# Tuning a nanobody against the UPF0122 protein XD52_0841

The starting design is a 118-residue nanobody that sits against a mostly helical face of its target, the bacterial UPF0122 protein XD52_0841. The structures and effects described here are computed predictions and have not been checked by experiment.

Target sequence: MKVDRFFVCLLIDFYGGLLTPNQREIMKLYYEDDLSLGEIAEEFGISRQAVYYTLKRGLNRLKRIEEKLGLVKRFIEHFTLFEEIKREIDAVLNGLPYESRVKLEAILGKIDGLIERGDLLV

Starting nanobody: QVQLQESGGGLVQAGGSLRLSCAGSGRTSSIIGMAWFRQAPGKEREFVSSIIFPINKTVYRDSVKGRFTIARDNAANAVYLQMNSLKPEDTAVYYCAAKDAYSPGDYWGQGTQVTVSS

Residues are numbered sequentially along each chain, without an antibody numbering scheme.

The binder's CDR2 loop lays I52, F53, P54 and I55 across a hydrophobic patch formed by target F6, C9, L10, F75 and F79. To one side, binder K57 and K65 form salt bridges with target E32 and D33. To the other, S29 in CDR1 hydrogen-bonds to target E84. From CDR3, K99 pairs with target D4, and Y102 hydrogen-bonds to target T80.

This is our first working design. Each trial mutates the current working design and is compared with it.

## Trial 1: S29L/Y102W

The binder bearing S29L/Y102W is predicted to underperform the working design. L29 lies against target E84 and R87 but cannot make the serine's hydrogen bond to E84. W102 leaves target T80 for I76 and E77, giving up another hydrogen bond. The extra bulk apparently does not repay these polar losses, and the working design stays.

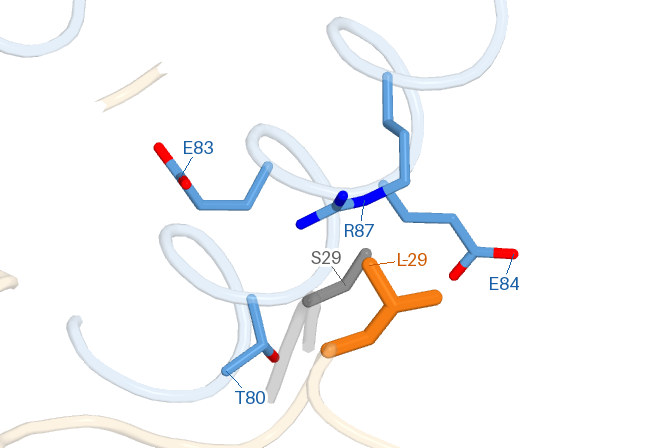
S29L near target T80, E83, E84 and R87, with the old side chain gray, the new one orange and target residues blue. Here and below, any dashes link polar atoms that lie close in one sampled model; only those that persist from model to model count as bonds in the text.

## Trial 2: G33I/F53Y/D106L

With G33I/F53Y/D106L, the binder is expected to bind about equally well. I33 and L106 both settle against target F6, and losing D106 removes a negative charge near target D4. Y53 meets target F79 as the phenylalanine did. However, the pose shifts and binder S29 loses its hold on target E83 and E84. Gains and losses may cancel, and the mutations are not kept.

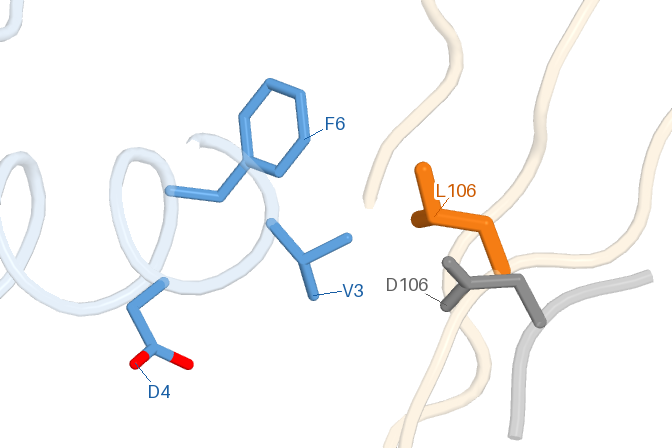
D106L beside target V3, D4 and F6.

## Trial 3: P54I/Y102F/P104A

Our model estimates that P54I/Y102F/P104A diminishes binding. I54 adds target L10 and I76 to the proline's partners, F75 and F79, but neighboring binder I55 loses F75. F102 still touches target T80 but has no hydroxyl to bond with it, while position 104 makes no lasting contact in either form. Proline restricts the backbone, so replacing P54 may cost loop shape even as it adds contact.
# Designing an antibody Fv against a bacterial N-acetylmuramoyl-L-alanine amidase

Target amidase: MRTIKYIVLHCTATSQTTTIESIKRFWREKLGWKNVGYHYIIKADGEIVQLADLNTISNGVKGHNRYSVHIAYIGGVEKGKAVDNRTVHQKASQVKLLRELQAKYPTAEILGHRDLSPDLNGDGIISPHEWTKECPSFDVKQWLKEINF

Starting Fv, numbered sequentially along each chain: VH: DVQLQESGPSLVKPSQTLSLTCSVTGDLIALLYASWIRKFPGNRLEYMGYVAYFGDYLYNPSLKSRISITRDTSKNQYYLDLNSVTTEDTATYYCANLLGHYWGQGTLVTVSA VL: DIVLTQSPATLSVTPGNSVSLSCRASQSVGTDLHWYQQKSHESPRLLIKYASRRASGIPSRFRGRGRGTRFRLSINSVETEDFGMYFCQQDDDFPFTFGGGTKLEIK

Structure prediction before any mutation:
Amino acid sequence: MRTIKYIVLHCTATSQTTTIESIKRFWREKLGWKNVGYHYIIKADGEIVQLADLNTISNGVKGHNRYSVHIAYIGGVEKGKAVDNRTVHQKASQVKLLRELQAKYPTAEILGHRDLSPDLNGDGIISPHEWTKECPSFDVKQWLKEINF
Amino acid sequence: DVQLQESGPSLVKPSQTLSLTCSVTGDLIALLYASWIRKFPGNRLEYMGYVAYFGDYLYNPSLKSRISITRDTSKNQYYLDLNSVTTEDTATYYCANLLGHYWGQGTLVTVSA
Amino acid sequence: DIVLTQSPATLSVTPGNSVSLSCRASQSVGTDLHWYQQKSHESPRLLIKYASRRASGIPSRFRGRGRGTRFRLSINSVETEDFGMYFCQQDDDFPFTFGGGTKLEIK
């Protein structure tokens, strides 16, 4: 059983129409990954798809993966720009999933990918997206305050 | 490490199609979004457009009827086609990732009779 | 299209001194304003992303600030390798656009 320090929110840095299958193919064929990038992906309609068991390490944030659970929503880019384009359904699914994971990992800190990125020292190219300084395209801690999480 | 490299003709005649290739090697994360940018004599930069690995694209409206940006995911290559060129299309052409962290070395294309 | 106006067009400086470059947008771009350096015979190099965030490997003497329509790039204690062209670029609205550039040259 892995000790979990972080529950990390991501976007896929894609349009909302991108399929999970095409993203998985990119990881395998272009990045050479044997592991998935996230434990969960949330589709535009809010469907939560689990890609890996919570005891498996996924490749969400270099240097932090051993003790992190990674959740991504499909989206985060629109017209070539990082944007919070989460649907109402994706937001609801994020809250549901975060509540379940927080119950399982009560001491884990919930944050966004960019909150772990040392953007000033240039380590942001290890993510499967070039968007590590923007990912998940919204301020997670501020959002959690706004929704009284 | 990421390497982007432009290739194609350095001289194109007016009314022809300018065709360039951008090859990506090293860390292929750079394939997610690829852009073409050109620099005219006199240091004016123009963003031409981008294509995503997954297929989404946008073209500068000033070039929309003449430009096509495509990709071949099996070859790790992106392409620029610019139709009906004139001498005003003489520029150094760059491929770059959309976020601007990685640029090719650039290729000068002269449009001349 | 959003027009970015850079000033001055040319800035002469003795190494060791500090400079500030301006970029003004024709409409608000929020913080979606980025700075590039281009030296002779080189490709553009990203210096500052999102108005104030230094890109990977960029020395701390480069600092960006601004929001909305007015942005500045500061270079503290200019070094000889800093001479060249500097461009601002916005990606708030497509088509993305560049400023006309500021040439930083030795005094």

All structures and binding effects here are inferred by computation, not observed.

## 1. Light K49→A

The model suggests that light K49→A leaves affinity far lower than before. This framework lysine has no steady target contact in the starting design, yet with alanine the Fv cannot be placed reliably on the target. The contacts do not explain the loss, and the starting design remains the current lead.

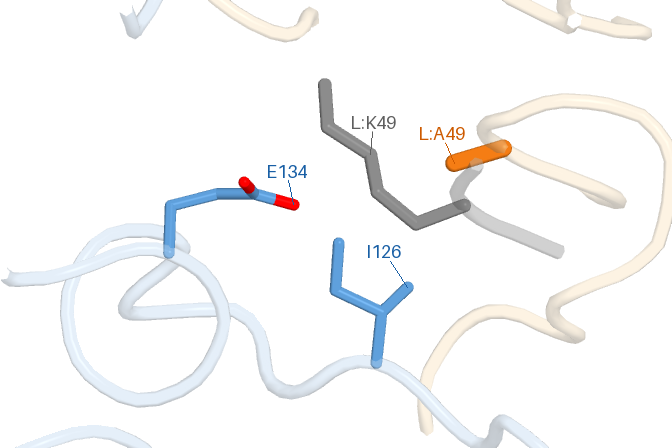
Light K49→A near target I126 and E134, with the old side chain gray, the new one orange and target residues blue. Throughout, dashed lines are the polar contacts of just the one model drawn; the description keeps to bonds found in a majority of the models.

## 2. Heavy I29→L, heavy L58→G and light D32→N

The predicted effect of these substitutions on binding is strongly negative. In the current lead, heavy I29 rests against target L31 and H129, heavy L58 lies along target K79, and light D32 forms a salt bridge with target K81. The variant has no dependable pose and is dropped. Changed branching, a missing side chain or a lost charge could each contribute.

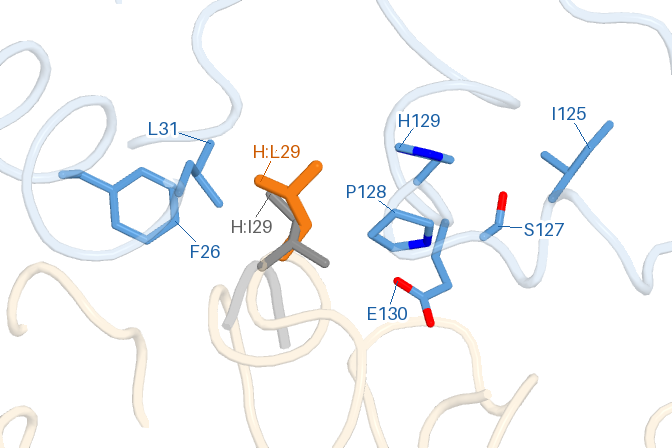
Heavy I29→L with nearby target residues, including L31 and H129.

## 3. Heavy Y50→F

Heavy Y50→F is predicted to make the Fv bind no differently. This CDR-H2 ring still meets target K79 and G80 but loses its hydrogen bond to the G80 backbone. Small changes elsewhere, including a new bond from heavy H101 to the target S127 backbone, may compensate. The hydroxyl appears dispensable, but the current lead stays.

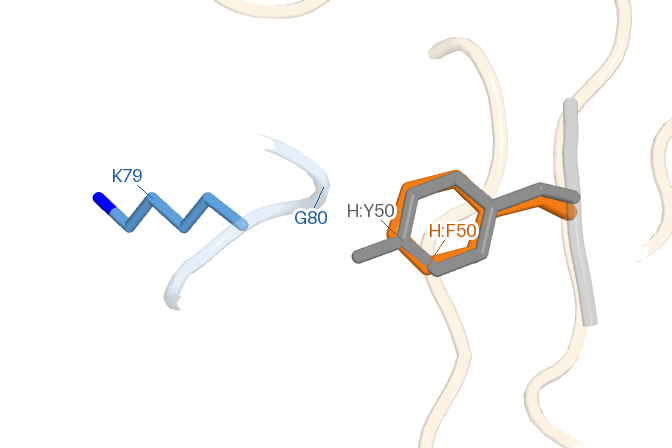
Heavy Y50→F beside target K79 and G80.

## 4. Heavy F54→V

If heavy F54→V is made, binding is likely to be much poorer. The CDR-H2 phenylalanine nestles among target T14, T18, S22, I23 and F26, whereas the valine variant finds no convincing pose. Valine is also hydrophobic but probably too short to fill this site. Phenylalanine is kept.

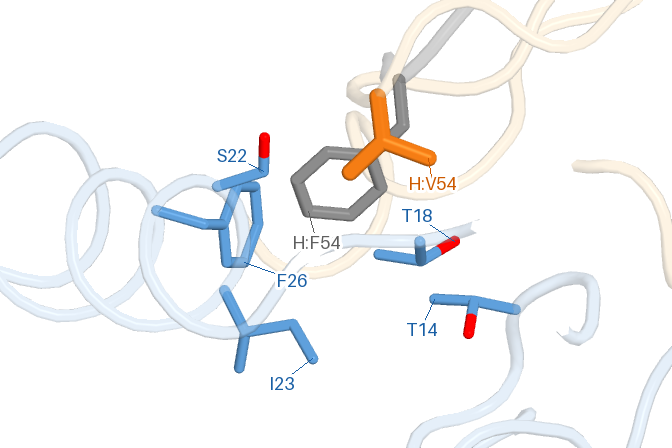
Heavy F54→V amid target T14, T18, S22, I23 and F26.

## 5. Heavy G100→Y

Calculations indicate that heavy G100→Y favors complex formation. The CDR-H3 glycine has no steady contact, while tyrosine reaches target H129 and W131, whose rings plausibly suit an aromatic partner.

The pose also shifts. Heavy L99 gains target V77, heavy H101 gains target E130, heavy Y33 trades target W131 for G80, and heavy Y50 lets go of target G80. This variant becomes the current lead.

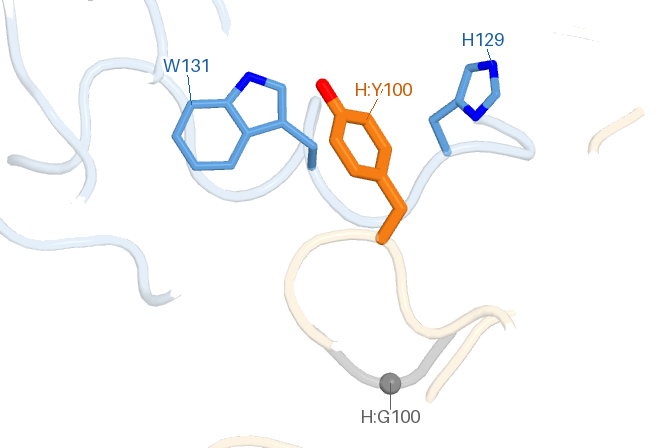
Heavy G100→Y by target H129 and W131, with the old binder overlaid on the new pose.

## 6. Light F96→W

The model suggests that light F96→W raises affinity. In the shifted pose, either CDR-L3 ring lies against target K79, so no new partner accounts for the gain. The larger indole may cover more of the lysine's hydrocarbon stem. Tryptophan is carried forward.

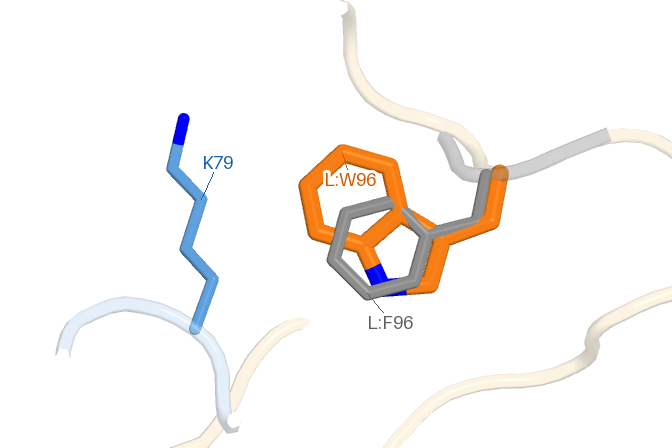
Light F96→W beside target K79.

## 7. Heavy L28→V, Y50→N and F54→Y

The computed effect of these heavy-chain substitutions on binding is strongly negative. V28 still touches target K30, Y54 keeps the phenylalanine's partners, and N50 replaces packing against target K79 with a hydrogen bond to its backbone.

◆ ◆ ◆ ◆ ◆ ◆ ◆

== AIM OF THE EXERCISE ==
Which lines above contain the word "including"? Show each of them.

== EXERCISE ANSWER ==
Heavy I29→L with nearby target residues, including L31 and H129.
Heavy Y50→F is predicted to make the Fv bind no differently. This CDR-H2 ring still meets target K79 and G80 but loses its hydrogen bond to the G80 backbone. Small changes elsewhere, including a new bond from heavy H101 to the target S127 backbone, may compensate. The hydroxyl appears dispensable, but the current lead stays.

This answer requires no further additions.